看到眼前的少女義無返顧的拿着霧盾朝對面走去,南宮辰絕望的閉上眼睛,任憑兩行清淚劃過俊美的臉龐,這是他懂事以來第一次流淚吧,為什麼會這麼燙?灼傷了體內的五臟六腑,火辣辣的疼。
而此時百里九歌家中。
“落澤,無痕,我給你們拿了奶茶,喝一口吧。”百里九歌從廚房端出三杯奶茶放在客廳,三杯奶茶分別三種口味,每一杯都還在冒着絲絲熱氣,空氣里頓時瀰漫著奶茶的香味。
“白白哥,這是你最愛的草莓味。”百里九歌端起一杯草莓味的奶茶站在卞白絕面前,雙手端着奶茶態度恭敬的站在一旁。
卞白絕將視線從窗外收回,那是百里莫他們離去的方向,也不知道現在進行的怎麼樣了。看着眼前捧着奶茶,臉上佈滿陽光笑容的百里九歌,卞白絕嘴角揚起一絲嘲弄的微笑:“怎麼,開始動手了嗎?”
夜無痕剛想將眼前的巧克力奶茶送入口中,聽到卞白絕冷不丁冒出一句,停下了手中的動作,“白白哥,你說什麼呢?”
卞白絕沒有理會夜無痕,一臉平靜,只是犀利的眼神暗潮湧動,閃着藍光,“我想,這奶茶裏面應該摻雜着特殊的物質吧?”
夜無痕聽到這連忙鬆開捏着茶杯的手,一臉驚恐卻帶着迷惑的眼神看着兩人。

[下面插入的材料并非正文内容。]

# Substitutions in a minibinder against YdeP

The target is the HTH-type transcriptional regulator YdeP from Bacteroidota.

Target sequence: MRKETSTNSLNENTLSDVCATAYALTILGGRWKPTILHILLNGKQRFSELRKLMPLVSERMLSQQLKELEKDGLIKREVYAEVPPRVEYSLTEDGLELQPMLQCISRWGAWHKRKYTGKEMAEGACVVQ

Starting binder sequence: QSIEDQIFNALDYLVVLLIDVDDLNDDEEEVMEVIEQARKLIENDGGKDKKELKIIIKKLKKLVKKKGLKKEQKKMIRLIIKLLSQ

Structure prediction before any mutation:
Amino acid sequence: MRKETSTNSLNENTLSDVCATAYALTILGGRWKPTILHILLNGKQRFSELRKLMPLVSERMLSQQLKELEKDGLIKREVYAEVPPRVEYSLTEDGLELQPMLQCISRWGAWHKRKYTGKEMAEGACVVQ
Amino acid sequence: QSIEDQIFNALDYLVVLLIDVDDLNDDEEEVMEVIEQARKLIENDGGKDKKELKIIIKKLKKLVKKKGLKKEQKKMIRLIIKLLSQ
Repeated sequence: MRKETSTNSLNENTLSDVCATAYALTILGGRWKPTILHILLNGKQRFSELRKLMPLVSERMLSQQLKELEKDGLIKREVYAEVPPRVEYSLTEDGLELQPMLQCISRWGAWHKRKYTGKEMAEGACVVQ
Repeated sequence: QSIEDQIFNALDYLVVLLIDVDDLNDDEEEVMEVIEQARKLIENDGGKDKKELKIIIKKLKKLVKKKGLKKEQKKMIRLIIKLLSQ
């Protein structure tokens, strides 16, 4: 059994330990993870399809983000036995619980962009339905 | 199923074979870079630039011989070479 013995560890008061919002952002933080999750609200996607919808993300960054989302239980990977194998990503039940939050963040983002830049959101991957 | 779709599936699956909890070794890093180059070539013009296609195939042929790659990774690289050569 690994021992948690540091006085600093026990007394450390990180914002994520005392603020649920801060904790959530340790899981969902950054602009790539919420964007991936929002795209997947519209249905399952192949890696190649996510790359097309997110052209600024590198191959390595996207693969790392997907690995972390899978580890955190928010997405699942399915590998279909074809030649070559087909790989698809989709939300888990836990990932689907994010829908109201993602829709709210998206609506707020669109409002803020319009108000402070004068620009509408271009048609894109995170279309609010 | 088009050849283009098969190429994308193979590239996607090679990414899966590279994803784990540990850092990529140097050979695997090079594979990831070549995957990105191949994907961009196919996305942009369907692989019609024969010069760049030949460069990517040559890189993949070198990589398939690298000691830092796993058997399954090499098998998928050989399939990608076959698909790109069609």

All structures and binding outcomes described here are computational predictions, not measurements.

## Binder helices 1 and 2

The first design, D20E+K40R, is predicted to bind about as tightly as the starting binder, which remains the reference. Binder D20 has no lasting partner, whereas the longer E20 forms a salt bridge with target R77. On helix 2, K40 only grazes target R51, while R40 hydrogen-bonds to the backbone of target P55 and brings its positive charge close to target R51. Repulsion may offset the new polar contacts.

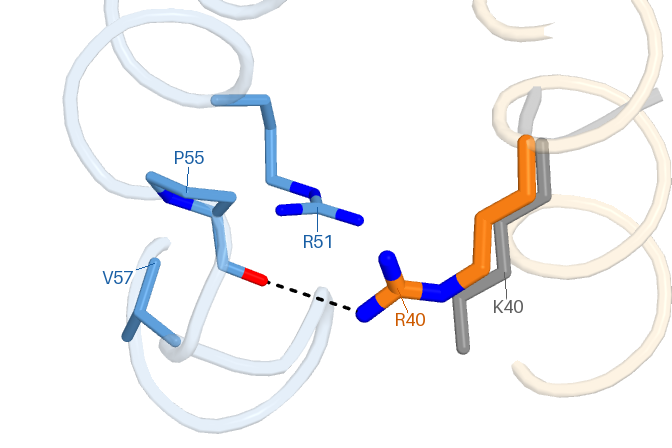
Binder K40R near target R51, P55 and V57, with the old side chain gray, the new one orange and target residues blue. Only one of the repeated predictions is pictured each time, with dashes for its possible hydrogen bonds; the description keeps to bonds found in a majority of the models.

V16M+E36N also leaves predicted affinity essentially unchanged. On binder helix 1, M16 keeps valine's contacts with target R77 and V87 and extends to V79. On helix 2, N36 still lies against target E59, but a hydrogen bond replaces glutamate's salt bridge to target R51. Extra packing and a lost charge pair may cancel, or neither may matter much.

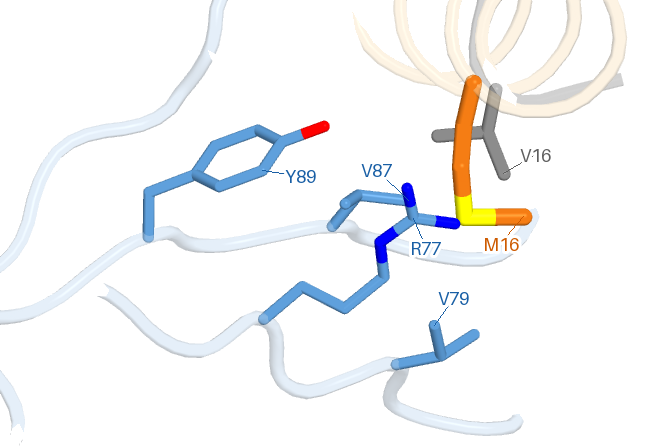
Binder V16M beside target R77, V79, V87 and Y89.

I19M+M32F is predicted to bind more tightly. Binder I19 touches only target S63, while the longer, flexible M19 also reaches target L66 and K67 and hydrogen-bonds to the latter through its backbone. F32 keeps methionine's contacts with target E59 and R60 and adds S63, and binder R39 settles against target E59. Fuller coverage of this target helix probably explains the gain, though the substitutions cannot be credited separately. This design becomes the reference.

而暮落澤則將飲料在鼻尖仔細聞了聞,鄭重的點了點頭,奶茶裏面果然含有大量讓人迷幻的物質,只是味道微乎極微,若是不仔細還真發現不了。
“我知道哥哥他們出去營救南宮家二少,任務艱巨,你們寢食難安。我就自作主張放了些許安眠藥,但是我手臂受傷還沒有好,一不小心手抖放多了……但是你們放心,這些藥物絕對不會危害身體健康。”百里九歌說著眼眶微微泛紅,低着頭,好像一個做錯事的小孩子。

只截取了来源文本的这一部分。